Let me start off by saying I feel significantly better today, with just a leftover fog from the meds and sleeping a lot. Phew – what a weird siege that was. Yet even a clearer head and lack of pain won’t help me today.

Let me say for the record that I am glad we have a variety of hymns that speak to all theologies, including atheism. But it is also true that all I can come up with this morning is a smart ass thought: namely, I might be more inclined to love these atheist hymns if the tunes were more appealing.  I’m finding the melodies discordant, which isn’t helping me embrace the lyrics’ (a)theologies.

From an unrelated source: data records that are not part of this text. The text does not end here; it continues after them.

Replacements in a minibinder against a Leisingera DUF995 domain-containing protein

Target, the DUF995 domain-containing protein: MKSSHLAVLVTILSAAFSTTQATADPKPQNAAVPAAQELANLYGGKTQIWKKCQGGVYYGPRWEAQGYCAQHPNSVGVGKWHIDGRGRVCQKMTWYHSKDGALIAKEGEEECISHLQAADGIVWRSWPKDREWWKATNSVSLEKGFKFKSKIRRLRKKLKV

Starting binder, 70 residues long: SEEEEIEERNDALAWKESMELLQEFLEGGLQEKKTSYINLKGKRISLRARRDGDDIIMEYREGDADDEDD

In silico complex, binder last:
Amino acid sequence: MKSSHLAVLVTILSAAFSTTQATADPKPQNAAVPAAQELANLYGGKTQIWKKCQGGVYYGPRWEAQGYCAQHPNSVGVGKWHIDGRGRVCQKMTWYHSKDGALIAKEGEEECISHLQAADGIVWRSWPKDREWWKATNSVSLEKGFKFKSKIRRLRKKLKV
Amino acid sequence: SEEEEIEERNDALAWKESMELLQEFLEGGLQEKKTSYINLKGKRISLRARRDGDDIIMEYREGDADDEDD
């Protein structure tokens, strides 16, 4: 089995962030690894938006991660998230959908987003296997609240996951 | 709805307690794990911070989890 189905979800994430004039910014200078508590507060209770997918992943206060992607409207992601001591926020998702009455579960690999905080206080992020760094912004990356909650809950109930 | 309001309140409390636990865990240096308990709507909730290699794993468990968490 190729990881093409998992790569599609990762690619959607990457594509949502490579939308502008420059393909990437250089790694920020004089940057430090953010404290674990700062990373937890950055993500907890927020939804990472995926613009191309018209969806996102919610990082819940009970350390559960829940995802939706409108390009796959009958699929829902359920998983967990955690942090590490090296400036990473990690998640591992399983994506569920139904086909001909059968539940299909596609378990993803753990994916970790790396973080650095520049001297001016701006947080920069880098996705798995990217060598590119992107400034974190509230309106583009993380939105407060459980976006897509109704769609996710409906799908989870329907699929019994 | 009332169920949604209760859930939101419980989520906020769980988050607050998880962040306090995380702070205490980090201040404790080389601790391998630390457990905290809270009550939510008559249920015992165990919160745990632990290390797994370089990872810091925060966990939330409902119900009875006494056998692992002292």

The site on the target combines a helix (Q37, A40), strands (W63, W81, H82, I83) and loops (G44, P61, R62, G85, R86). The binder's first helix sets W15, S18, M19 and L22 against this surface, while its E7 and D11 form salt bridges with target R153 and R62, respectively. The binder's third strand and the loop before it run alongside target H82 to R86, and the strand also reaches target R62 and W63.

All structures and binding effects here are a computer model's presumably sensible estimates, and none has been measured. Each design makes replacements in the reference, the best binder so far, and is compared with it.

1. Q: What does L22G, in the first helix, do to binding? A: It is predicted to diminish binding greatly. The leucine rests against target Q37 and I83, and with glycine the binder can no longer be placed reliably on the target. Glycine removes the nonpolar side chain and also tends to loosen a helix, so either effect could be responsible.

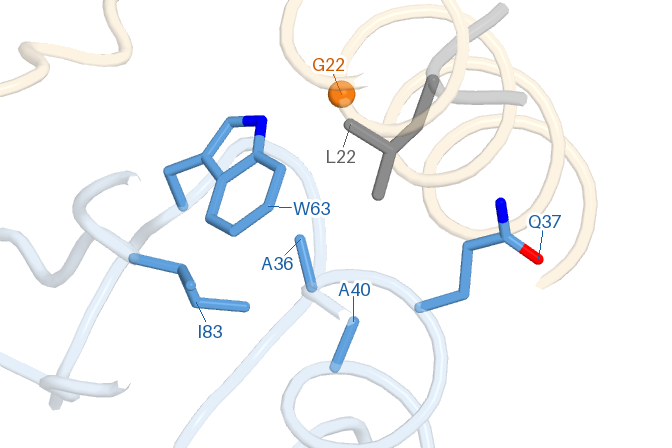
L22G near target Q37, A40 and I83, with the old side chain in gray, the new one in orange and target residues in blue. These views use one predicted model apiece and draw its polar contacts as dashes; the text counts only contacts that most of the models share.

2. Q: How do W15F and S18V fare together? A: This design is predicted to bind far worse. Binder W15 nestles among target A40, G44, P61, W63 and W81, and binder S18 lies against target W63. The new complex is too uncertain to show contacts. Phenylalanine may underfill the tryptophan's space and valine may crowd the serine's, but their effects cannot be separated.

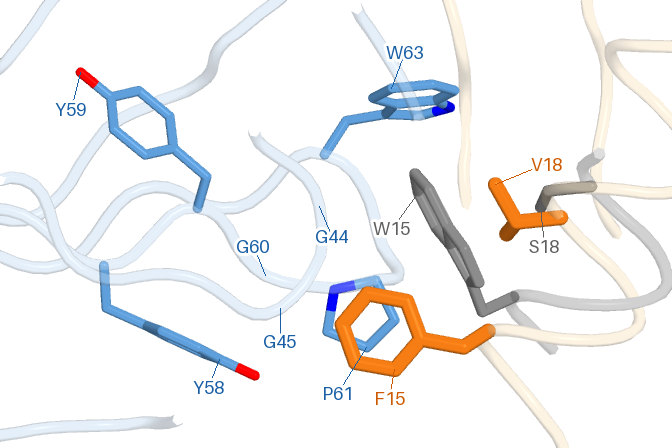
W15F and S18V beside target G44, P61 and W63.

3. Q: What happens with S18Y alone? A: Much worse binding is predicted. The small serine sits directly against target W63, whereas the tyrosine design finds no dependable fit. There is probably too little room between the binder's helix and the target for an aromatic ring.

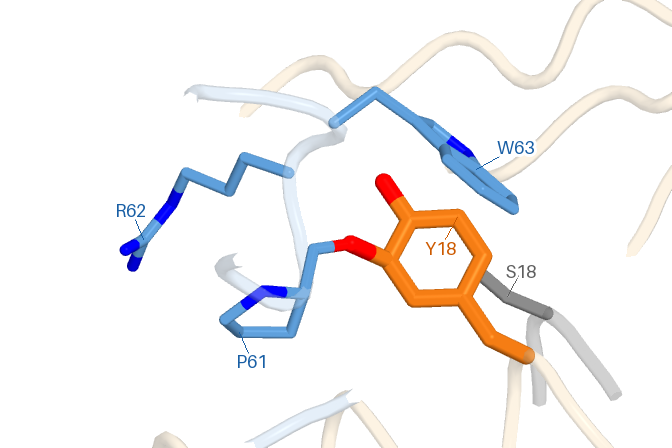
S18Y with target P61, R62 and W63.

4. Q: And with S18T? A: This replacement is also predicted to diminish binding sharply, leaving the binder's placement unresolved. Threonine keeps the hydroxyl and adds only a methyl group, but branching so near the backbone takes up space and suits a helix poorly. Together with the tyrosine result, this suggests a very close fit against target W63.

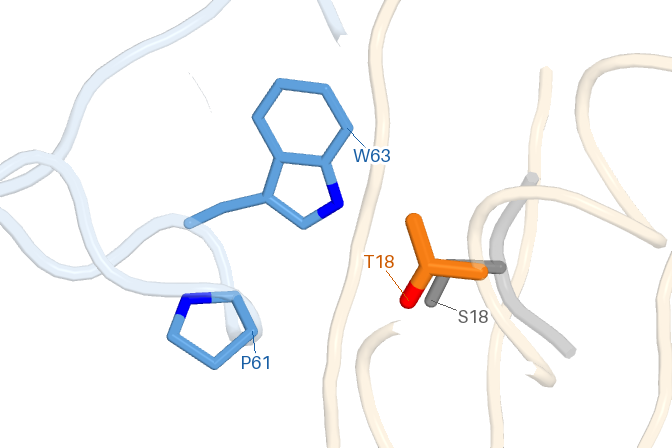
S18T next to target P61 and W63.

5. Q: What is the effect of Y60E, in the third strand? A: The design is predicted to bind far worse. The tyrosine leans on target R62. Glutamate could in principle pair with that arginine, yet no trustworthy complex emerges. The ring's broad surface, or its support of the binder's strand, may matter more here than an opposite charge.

I mean, this lyric, from a sonnet by 20th-century poet John Mansfield, isn’t wrong necessarily, but I guess what I find hard to understand (and this is just me talking here) is why we would want to settle for these limits. Here is all that we can know” – where’s curiosity and discovery? And I’m not sure I get how one understands the universal mind when the flesh is all we know…

Here in the flesh is all that we can know,
all beauty, all wonder, all the power,
all the unearthly colors, all the glow,
here in the self which withers like a flower.

Here in the flesh is all that we will find,
swift in the blood and throbbing in the bone,
Beauty herself, the universal mind,
eternal April wandering alone.

I know I have thoughtful atheist friends who will not like that I struggle to understand atheism and one or two who might thing I’m dismissing them. I am trying to understand, and I think I do a good job as a religious professional of making space for them and those who identify with other theologies in my work. As an individual person, just sitting here on the sofa in my pjs with my first cup of coffee, however, I struggle with it.

I also wish to quibble with the phrase “beauty herself” – argh. Beauty isn’t female, it’s a quality. A thing. An it. Grrr….


This is not a hymn I’d use unless I heard that the song, written by STLT hymnal commission member TJ Anderson, was lovely and graceful and reasonable to sing – plunking out the melody on my phone didn’t help one bit.

And because I couldn’t come up with anything for a photo, I’ve chosen a pic of Fairy Glen on the Isle of Skye in Scotland (public domain).

1 Comment

  1. Where else will you find a hymn with a musical reference to Stravinsky’s “Rite of Spring” at the end of each verse!?!